▸ **Extracted data entries**
::::

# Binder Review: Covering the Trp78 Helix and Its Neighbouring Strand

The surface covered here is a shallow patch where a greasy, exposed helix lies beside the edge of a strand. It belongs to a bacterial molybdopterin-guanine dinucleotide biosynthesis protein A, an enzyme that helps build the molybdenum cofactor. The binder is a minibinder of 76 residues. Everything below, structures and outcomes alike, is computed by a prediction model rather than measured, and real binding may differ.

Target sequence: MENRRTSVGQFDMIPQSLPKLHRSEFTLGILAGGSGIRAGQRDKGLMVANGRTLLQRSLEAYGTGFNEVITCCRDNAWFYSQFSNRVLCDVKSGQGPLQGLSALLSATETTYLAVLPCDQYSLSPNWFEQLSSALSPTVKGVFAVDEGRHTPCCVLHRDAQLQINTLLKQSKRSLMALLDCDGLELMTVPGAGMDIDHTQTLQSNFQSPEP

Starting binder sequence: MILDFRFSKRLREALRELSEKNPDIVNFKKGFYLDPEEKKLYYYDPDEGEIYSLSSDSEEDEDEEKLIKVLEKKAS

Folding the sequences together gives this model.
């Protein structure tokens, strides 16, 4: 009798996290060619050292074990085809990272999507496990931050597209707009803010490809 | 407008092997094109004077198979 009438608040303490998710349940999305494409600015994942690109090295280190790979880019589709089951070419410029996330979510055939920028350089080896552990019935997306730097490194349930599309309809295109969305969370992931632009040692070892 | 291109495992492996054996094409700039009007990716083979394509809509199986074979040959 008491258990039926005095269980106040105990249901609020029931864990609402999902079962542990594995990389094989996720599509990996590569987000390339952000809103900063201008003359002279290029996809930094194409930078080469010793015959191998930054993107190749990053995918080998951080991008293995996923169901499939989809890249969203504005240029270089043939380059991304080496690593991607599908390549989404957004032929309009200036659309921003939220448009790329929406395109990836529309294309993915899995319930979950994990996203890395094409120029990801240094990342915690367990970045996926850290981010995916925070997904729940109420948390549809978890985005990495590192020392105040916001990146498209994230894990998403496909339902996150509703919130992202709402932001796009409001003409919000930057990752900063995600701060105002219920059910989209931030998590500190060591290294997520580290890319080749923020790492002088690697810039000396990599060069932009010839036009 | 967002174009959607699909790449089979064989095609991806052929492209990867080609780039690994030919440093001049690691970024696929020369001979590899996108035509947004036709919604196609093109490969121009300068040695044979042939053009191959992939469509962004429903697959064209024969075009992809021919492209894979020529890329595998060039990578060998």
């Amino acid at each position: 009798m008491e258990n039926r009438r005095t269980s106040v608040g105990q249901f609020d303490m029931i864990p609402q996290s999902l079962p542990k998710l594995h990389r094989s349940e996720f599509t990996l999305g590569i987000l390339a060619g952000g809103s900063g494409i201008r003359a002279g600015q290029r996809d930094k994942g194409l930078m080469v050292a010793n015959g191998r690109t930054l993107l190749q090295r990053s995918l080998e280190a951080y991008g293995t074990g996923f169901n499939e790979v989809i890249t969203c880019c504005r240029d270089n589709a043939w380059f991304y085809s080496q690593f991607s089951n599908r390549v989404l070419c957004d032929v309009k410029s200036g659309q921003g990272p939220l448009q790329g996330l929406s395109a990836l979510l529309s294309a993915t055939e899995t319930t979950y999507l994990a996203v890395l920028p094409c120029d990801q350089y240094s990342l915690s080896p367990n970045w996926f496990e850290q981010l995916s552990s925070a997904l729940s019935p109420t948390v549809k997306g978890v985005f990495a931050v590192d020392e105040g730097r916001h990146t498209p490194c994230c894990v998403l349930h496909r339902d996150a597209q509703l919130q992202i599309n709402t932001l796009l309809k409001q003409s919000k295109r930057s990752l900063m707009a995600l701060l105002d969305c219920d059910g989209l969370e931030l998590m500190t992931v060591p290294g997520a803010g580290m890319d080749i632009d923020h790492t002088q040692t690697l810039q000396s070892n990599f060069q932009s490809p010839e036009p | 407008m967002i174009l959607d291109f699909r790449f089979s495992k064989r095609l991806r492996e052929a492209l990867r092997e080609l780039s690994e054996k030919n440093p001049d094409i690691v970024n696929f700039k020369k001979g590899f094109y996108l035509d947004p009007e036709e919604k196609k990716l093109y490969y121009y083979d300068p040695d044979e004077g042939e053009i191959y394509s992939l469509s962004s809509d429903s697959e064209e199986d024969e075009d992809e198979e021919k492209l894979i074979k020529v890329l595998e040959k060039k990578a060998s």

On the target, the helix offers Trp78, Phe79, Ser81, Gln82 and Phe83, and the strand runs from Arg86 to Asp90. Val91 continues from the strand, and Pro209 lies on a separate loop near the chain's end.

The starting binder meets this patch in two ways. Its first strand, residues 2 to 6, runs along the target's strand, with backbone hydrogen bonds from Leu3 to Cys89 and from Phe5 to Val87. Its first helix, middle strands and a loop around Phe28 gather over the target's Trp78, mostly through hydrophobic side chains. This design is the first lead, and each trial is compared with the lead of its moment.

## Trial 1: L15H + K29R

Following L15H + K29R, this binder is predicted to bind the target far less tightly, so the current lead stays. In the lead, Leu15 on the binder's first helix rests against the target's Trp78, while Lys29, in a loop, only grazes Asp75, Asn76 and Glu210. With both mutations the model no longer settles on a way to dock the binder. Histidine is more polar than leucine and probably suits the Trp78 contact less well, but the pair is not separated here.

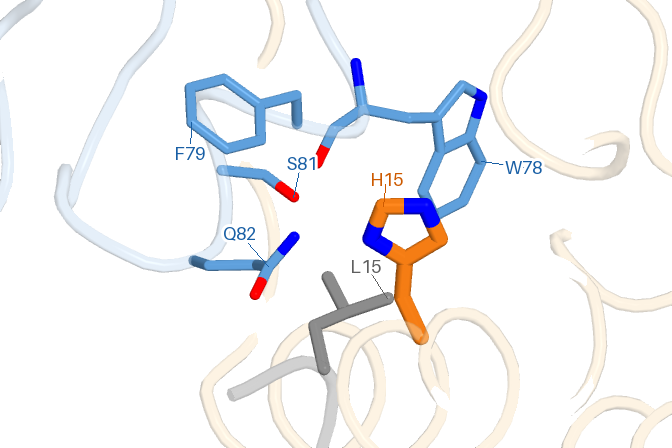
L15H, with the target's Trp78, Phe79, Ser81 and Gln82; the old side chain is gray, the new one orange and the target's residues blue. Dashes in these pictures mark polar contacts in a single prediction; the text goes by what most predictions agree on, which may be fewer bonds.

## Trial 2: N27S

::::

▸ **INSTRUCTIONS FOR THE TASK**
Set down every entry exactly; omit the pictures.

▸ **RESULT FOR THIS TASK**
# Binder Review: Covering the Trp78 Helix and Its Neighbouring Strand

The surface covered here is a shallow patch where a greasy, exposed helix lies beside the edge of a strand. It belongs to a bacterial molybdopterin-guanine dinucleotide biosynthesis protein A, an enzyme that helps build the molybdenum cofactor. The binder is a minibinder of 76 residues. Everything below, structures and outcomes alike, is computed by a prediction model rather than measured, and real binding may differ.

Target sequence: MENRRTSVGQFDMIPQSLPKLHRSEFTLGILAGGSGIRAGQRDKGLMVANGRTLLQRSLEAYGTGFNEVITCCRDNAWFYSQFSNRVLCDVKSGQGPLQGLSALLSATETTYLAVLPCDQYSLSPNWFEQLSSALSPTVKGVFAVDEGRHTPCCVLHRDAQLQINTLLKQSKRSLMALLDCDGLELMTVPGAGMDIDHTQTLQSNFQSPEP

Starting binder sequence: MILDFRFSKRLREALRELSEKNPDIVNFKKGFYLDPEEKKLYYYDPDEGEIYSLSSDSEEDEDEEKLIKVLEKKAS

Folding the sequences together gives this model.
């Protein structure tokens, strides 16, 4: 009798996290060619050292074990085809990272999507496990931050597209707009803010490809 | 407008092997094109004077198979 009438608040303490998710349940999305494409600015994942690109090295280190790979880019589709089951070419410029996330979510055939920028350089080896552990019935997306730097490194349930599309309809295109969305969370992931632009040692070892 | 291109495992492996054996094409700039009007990716083979394509809509199986074979040959 008491258990039926005095269980106040105990249901609020029931864990609402999902079962542990594995990389094989996720599509990996590569987000390339952000809103900063201008003359002279290029996809930094194409930078080469010793015959191998930054993107190749990053995918080998951080991008293995996923169901499939989809890249969203504005240029270089043939380059991304080496690593991607599908390549989404957004032929309009200036659309921003939220448009790329929406395109990836529309294309993915899995319930979950994990996203890395094409120029990801240094990342915690367990970045996926850290981010995916925070997904729940109420948390549809978890985005990495590192020392105040916001990146498209994230894990998403496909339902996150509703919130992202709402932001796009409001003409919000930057990752900063995600701060105002219920059910989209931030998590500190060591290294997520580290890319080749923020790492002088690697810039000396990599060069932009010839036009 | 967002174009959607699909790449089979064989095609991806052929492209990867080609780039690994030919440093001049690691970024696929020369001979590899996108035509947004036709919604196609093109490969121009300068040695044979042939053009191959992939469509962004429903697959064209024969075009992809021919492209894979020529890329595998060039990578060998």
């Amino acid at each position: 009798m008491e258990n039926r009438r005095t269980s106040v608040g105990q249901f609020d303490m029931i864990p609402q996290s999902l079962p542990k998710l594995h990389r094989s349940e996720f599509t990996l999305g590569i987000l390339a060619g952000g809103s900063g494409i201008r003359a002279g600015q290029r996809d930094k994942g194409l930078m080469v050292a010793n015959g191998r690109t930054l993107l190749q090295r990053s995918l080998e280190a951080y991008g293995t074990g996923f169901n499939e790979v989809i890249t969203c880019c504005r240029d270089n589709a043939w380059f991304y085809s080496q690593f991607s089951n599908r390549v989404l070419c957004d032929v309009k410029s200036g659309q921003g990272p939220l448009q790329g996330l929406s395109a990836l979510l529309s294309a993915t055939e899995t319930t979950y999507l994990a996203v890395l920028p094409c120029d990801q350089y240094s990342l915690s080896p367990n970045w996926f496990e850290q981010l995916s552990s925070a997904l729940s019935p109420t948390v549809k997306g978890v985005f990495a931050v590192d020392e105040g730097r916001h990146t498209p490194c994230c894990v998403l349930h496909r339902d996150a597209q509703l919130q992202i599309n709402t932001l796009l309809k409001q003409s919000k295109r930057s990752l900063m707009a995600l701060l105002d969305c219920d059910g989209l969370e931030l998590m500190t992931v060591p290294g997520a803010g580290m890319d080749i632009d923020h790492t002088q040692t690697l810039q000396s070892n990599f060069q932009s490809p010839e036009p | 407008m967002i174009l959607d291109f699909r790449f089979s495992k064989r095609l991806r492996e052929a492209l990867r092997e080609l780039s690994e054996k030919n440093p001049d094409i690691v970024n696929f700039k020369k001979g590899f094109y996108l035509d947004p009007e036709e919604k196609k990716l093109y490969y121009y083979d300068p040695d044979e004077g042939e053009i191959y394509s992939l469509s962004s809509d429903s697959e064209e199986d024969e075009d992809e198979e021919k492209l894979i074979k020529v890329l595998e040959k060039k990578a060998s």

On the target, the helix offers Trp78, Phe79, Ser81, Gln82 and Phe83, and the strand runs from Arg86 to Asp90. Val91 continues from the strand, and Pro209 lies on a separate loop near the chain's end.

The starting binder meets this patch in two ways. Its first strand, residues 2 to 6, runs along the target's strand, with backbone hydrogen bonds from Leu3 to Cys89 and from Phe5 to Val87. Its first helix, middle strands and a loop around Phe28 gather over the target's Trp78, mostly through hydrophobic side chains. This design is the first lead, and each trial is compared with the lead of its moment.

## Trial 1: L15H + K29R

Following L15H + K29R, this binder is predicted to bind the target far less tightly, so the current lead stays. In the lead, Leu15 on the binder's first helix rests against the target's Trp78, while Lys29, in a loop, only grazes Asp75, Asn76 and Glu210. With both mutations the model no longer settles on a way to dock the binder. Histidine is more polar than leucine and probably suits the Trp78 contact less well, but the pair is not separated here.

L15H, with the target's Trp78, Phe79, Ser81 and Gln82; the old side chain is gray, the new one orange and the target's residues blue. Dashes in these pictures mark polar contacts in a single prediction; the text goes by what most predictions agree on, which may be fewer bonds.

## Trial 2: N27S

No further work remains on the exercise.